Hayatın rutininde, XNUMX. yüzyılda yaşayan bizler, içinde rahat hissetmek, plastik atık dağları yaratmak, doğayı yok etmek, hayvanları yok etmek için dünyayı kendimiz için yeniden şekillendiriyoruz. Yerli ise kendini dünyanın bir parçası olarak hisseder ve kendisine yapılan her türlü zararı kişisel olarak kendisine zarar olarak görür. Ama aynı zamanda bu ilişkinin geriye dönük etkisine de inanıyor. Kendimle bir şeyler yaparsam, dünya değişir.

Fiziksel olarak daha büyük bir ekosistemin parçasıyız. Ve ruhsal olarak, büyük bir kolektif bilinçaltının parçasıyız.

“Müşteriler genellikle başka bir alanı veya çevreleyen alanı nasıl değiştireceklerini soruyorlar ve farklı bir formülasyona geliyoruz: bu dünyada rahatça yaşayabilmem için kendimi nasıl değiştirebilirim? İlkel insanlar böyle akıl yürütürdü,” diye açıklıyor Anna Efimkina. Dünya ile etkileşimimizde bir şeyler ters giderse, ana zihin - beden - bir sinyal verecektir.

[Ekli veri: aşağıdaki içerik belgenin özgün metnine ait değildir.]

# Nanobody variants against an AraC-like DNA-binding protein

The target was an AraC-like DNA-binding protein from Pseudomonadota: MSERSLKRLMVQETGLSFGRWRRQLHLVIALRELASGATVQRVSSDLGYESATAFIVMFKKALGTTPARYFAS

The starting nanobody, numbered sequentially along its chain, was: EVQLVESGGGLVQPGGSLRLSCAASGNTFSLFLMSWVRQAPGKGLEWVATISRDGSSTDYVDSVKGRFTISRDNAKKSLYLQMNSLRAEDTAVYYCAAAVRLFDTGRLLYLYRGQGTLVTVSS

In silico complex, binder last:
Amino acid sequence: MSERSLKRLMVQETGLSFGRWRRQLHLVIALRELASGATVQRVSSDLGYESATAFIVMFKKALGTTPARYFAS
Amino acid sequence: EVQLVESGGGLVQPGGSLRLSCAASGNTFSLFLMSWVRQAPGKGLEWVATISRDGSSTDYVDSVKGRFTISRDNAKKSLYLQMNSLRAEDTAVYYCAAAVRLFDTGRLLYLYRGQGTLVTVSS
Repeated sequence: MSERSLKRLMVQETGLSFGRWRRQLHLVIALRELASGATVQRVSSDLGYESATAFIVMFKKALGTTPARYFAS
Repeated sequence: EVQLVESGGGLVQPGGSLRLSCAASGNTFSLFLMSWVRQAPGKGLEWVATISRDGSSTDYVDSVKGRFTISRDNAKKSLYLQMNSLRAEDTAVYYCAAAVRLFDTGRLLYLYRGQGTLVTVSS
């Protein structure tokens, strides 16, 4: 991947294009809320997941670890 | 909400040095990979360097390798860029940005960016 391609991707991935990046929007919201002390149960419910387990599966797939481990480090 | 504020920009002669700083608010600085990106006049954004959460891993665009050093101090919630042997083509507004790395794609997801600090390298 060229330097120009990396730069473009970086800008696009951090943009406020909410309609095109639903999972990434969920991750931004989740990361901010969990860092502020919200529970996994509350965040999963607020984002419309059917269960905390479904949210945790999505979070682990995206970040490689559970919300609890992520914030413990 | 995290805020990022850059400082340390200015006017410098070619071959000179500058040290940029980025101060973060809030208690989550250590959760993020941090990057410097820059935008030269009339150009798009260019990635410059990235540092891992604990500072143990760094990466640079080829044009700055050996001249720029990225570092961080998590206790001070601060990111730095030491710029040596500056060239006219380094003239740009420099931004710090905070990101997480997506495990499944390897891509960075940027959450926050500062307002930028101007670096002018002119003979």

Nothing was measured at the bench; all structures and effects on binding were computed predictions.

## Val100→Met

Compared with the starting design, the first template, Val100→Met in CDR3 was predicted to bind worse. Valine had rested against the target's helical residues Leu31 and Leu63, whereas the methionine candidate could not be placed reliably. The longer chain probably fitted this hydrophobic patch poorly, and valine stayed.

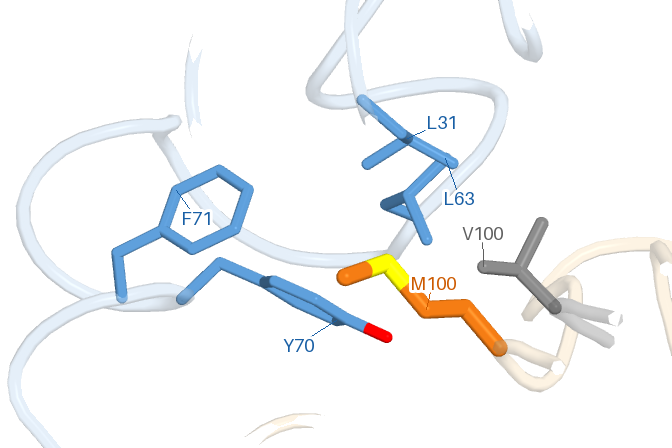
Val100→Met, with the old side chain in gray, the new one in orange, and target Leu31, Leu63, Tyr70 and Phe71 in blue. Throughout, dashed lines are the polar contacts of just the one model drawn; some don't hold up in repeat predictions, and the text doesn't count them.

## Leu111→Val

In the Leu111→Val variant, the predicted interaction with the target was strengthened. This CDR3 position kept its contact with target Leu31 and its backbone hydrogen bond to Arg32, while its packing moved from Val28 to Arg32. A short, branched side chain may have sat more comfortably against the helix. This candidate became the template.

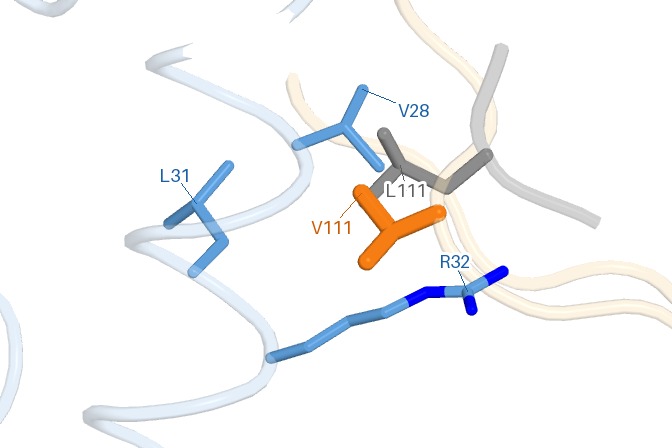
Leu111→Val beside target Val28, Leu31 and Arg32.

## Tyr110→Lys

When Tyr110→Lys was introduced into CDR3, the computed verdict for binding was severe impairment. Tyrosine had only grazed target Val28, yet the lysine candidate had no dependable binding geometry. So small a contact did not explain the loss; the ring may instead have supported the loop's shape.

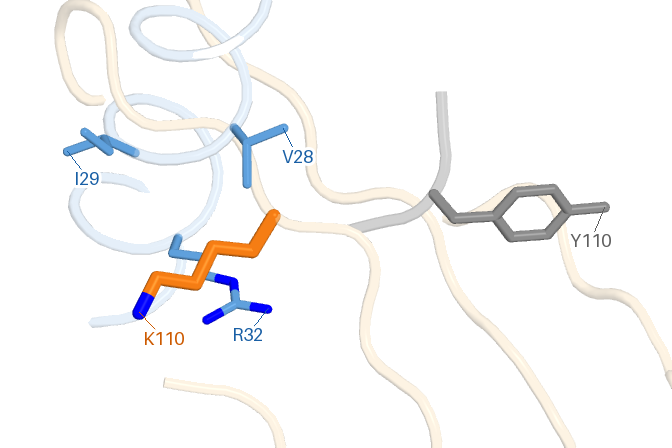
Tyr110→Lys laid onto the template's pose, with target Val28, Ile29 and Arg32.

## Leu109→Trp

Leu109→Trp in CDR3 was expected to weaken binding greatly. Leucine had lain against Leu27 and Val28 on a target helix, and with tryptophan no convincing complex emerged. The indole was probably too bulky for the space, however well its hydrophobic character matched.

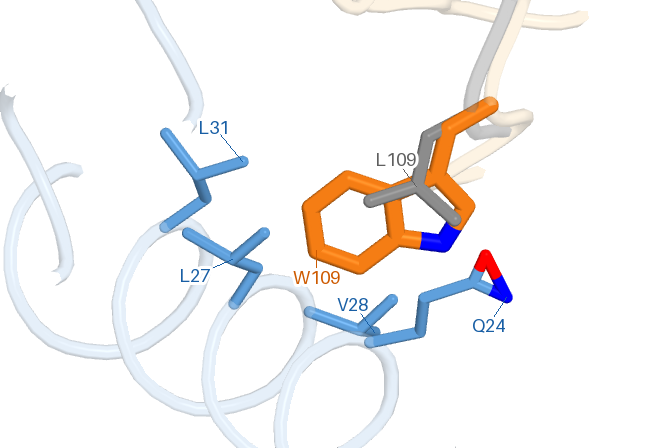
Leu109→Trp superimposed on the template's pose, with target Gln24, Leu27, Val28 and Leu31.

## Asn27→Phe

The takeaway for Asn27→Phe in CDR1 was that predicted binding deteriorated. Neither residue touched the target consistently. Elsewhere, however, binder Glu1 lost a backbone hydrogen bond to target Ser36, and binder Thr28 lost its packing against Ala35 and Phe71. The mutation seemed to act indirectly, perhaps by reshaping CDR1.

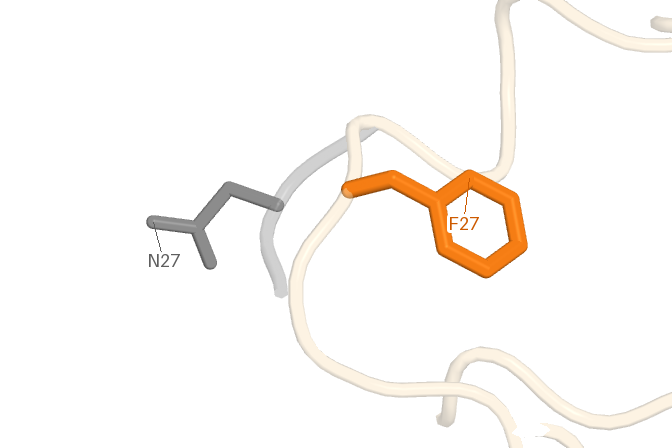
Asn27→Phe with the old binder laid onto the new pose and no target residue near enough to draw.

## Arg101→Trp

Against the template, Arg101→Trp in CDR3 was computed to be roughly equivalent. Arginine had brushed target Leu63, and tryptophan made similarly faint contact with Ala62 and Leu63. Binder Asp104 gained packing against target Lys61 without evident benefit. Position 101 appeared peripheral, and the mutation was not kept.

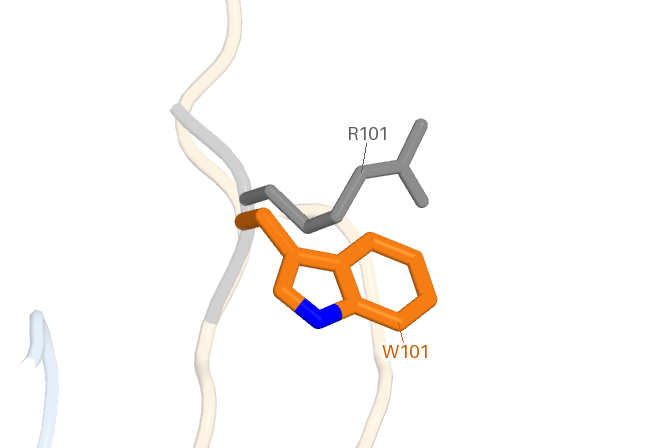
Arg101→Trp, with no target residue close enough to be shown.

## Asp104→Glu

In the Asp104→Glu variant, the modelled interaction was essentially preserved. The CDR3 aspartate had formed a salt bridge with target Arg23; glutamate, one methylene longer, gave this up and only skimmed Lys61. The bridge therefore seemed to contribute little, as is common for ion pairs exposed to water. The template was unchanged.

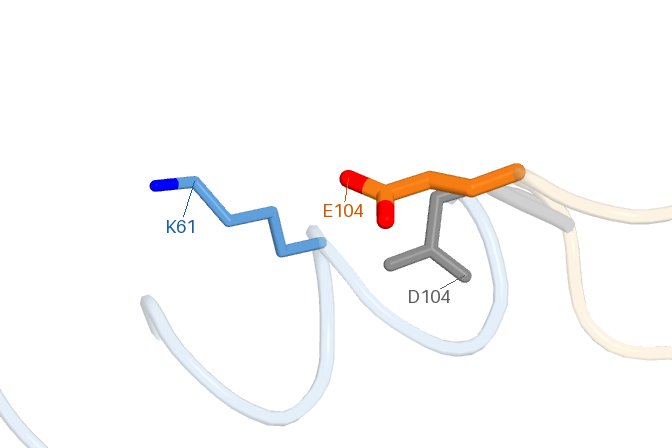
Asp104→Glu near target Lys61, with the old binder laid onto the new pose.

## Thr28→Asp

Psikoterapist, “Beden bizim arkaik zihnimizdir” diyor. “Üşüyorsak ve giyinmemiz gerekip gerekmediğini ve acıktığımızda yemek yeme zamanımızın geldiğini söyleyecek. Vücut hastalanırsa, bu ciddi bir işarettir: Evren ile ilişkimizde bir sorun var. Çok dar düşünüyoruz. Ancak fiziksel olarak daha büyük bir ekosistemin parçasıyız. Ve ruhsal olarak, büyük bir kolektif bilinçaltının parçasıyız.”

Her bir ot ve hayvanın görünmez ipliklerle birbirine bağlandığı “Avatar” filminin kahramanlarıyız hepimiz. Herkes biraz yerli olursa, mutluluk için bizim edinip yarattığımızdan çok daha az şeye ihtiyaç olduğunu göreceklerdir.